Это — то, что для меня благодаря беседе нашей стало очевидно.
Бьют — значит любят!
Но и подумалось сразу: ведь не уникальный это какой-то случай. Есть же и другие наверняка люди, которые ругают именно оттого, что любят. Только, может быть, не понимают этого так хорошо, как мой собеседник, и объяснить так тоже не смогут, потому что через еще более густой лес и уж совсем издалека бредут.И вот какая параллель возникла… Есть такие мальчишки — кто их не видел? — которые, впервые испытав чувство влюбленности, странным образом дают об этом знать своей «принцессе», совсем как-то не по-рыцарски. Ну, то за косичку дернут, то высмеют при всех, а то и вообще синяк поставят. И чего это они такие чудные?

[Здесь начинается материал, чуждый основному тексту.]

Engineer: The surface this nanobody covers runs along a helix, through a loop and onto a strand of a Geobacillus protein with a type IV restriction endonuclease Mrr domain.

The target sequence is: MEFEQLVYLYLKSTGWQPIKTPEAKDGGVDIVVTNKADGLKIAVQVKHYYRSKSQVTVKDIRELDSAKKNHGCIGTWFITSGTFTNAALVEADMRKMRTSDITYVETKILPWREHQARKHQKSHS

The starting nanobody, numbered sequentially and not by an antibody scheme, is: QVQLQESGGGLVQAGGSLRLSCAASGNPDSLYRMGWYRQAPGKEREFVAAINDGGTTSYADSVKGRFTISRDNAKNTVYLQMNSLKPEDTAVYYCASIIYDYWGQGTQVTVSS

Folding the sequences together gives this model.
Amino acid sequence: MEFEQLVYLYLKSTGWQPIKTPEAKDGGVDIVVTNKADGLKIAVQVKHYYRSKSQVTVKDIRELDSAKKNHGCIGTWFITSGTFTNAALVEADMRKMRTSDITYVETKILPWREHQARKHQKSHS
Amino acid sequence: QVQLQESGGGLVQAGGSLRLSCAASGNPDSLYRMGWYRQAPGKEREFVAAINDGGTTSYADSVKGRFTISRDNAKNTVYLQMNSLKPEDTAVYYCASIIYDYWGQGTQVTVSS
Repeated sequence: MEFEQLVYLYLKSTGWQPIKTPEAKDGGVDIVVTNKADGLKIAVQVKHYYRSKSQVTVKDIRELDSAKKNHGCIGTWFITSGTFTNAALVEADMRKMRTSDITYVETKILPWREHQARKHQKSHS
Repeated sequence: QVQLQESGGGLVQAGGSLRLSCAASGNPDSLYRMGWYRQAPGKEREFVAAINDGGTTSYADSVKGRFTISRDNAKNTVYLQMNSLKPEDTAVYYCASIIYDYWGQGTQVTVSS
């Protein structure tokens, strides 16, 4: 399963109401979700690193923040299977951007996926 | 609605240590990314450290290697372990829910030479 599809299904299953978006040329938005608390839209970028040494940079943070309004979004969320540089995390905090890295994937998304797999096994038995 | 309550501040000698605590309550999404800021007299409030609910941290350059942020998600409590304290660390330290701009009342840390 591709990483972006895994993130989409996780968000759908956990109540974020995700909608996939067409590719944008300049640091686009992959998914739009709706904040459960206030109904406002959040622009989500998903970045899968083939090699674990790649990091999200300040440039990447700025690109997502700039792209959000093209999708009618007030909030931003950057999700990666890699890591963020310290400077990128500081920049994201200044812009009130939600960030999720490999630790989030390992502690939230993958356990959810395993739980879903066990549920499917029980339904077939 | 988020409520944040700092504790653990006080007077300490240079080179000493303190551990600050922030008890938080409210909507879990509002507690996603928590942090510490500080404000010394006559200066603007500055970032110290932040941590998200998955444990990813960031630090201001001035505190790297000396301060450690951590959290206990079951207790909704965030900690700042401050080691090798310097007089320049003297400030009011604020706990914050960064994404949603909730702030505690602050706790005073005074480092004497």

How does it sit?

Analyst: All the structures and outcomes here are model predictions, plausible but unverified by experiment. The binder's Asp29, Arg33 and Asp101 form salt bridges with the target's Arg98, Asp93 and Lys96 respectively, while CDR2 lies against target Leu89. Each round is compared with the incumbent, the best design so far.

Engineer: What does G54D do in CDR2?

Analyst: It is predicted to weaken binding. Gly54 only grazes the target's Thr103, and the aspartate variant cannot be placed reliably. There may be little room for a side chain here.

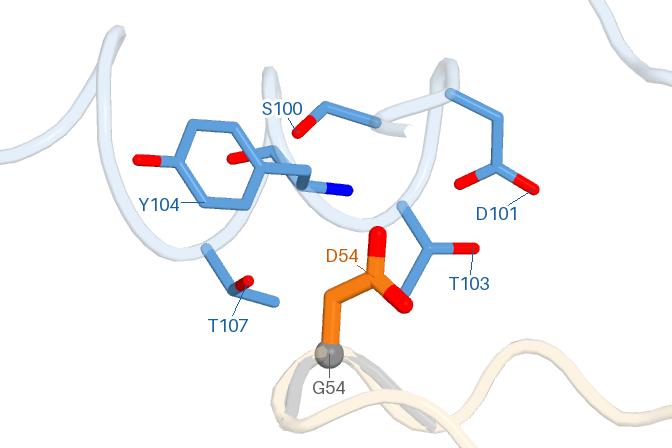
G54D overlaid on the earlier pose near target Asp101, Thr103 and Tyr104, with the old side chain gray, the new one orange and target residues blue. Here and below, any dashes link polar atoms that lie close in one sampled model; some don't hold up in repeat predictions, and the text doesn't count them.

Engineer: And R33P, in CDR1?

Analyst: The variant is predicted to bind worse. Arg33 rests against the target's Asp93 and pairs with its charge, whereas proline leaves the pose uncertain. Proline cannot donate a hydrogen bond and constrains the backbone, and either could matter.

Разные бывают причины «чудачеств». Кто-то стесняется своих чувств, боится их естественных проявлений. Кто-то не ведает вовсе — а каковы они, эти самые естественные проявления, потому как и не видел их никогда: ни дома, ни на улице, ни в кино даже. А книг — не читал. Кто-то боится быть отвергнутым и даже уверен практически: точно отвергнет! И заранее уже мстит за свой «позор».

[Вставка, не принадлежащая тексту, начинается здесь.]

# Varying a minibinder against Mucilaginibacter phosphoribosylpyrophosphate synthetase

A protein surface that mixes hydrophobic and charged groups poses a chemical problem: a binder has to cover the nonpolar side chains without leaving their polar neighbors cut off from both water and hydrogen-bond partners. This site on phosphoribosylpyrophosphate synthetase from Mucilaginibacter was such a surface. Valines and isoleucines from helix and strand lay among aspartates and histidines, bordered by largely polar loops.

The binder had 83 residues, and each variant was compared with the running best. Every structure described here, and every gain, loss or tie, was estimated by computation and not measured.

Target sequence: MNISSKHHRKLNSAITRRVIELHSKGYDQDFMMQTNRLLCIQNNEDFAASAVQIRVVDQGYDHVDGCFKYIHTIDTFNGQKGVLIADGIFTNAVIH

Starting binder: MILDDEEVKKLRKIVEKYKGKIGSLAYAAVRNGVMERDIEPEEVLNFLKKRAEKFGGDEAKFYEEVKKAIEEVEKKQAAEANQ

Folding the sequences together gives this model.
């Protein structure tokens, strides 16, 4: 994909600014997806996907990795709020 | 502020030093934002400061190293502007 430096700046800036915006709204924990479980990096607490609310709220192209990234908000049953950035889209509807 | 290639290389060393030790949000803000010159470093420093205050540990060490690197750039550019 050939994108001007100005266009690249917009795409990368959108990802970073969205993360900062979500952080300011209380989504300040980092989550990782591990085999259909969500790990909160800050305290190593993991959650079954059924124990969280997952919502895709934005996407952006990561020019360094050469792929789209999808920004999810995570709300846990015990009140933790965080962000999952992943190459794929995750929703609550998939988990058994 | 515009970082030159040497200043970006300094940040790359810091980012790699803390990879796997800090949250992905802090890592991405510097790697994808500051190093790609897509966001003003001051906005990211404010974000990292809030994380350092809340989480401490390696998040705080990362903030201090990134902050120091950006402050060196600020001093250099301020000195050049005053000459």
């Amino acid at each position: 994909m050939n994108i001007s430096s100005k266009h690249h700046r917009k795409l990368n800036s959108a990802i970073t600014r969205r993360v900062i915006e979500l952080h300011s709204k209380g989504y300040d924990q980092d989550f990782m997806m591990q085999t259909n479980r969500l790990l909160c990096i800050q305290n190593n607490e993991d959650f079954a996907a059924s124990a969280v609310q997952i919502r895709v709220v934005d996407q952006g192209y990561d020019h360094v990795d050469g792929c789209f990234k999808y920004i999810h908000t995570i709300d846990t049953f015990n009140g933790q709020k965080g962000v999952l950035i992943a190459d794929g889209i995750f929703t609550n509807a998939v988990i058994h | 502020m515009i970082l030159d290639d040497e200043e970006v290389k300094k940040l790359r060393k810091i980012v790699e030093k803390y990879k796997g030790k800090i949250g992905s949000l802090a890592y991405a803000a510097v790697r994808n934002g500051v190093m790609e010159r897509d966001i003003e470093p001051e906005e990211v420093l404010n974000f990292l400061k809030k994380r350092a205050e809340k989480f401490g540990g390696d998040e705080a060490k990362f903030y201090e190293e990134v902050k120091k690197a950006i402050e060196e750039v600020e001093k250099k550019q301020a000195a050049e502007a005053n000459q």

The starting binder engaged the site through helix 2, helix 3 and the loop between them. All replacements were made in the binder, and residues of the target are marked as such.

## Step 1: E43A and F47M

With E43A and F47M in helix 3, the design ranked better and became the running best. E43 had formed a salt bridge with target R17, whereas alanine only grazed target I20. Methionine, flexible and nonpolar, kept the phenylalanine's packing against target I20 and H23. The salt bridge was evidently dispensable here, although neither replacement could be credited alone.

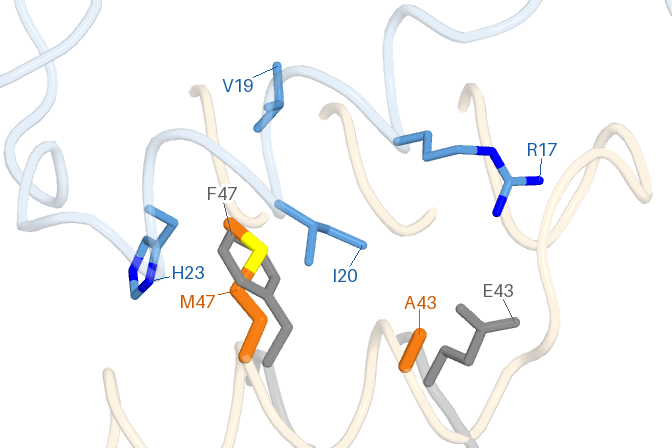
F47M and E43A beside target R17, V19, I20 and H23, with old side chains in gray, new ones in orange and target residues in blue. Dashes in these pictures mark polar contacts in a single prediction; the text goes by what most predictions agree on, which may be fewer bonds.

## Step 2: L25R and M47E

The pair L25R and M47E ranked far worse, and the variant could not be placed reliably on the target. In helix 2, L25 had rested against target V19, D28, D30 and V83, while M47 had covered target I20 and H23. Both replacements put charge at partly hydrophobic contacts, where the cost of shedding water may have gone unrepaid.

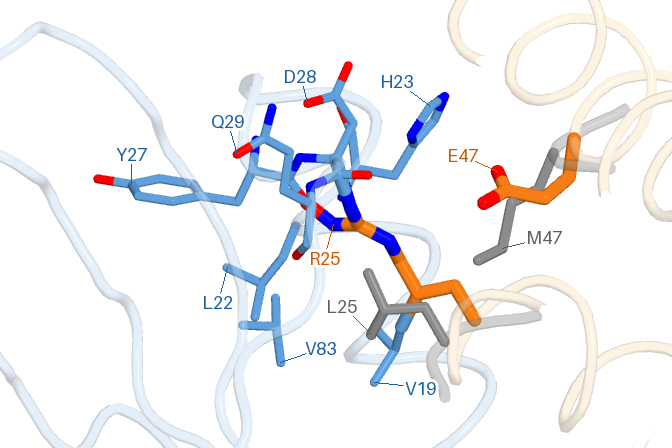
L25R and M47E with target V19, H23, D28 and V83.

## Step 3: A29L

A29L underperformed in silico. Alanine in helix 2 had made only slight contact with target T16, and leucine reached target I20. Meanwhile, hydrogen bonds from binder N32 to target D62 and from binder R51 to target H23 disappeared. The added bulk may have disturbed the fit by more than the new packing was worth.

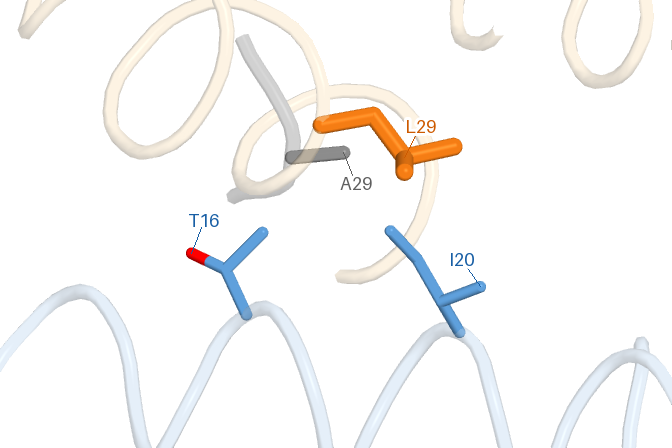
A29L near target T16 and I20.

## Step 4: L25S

Ну, а кто-то не понимает того, что переживает. Просто раздирает что-то на части его душу, мучает, выхода ищет. И — находит…
Невозможное — возможно
Но только значит ли это, что любовь в таком случае невозможна, что шпанистый мальчишка так и не превратится в подлинного рыцаря? Или что девочка, напуганная подобными «страстями», его обязательно прогонит? Нет, конечно же, нет — жизнь бесчисленными примерами доказывает обратное.И если так бывает «вообще» в жизни, то ни тем ли более в Церкви, в поле, если можно так сказать, особенного Божественного присутствия, Божественного действия? Господь, как никто, умеет ждать, умеет прощать, а главное — умеет видеть любовь, даже если ее лицо искажено гримасой раздражения. Ведь смотрит Господь не на лицо, а на сердце. И потому — происходят чудеса. Именно такие, о каких говорит Он в Евангелии, когда гора вдруг оживает и движется к морю. К морю Его — Божественной — любви.
Хорошо бы и нам, «верным», помнить об этом. Чтобы иметь силы кого-то потерпеть, подождать, к кому-то присмотреться. Чтобы иметь силы не оттолкнуть. А если увидим, что человек спотыкается не только «на себе самом», но и на наших собственных недостатках, то иметь и мужество — что-то изменить в себе.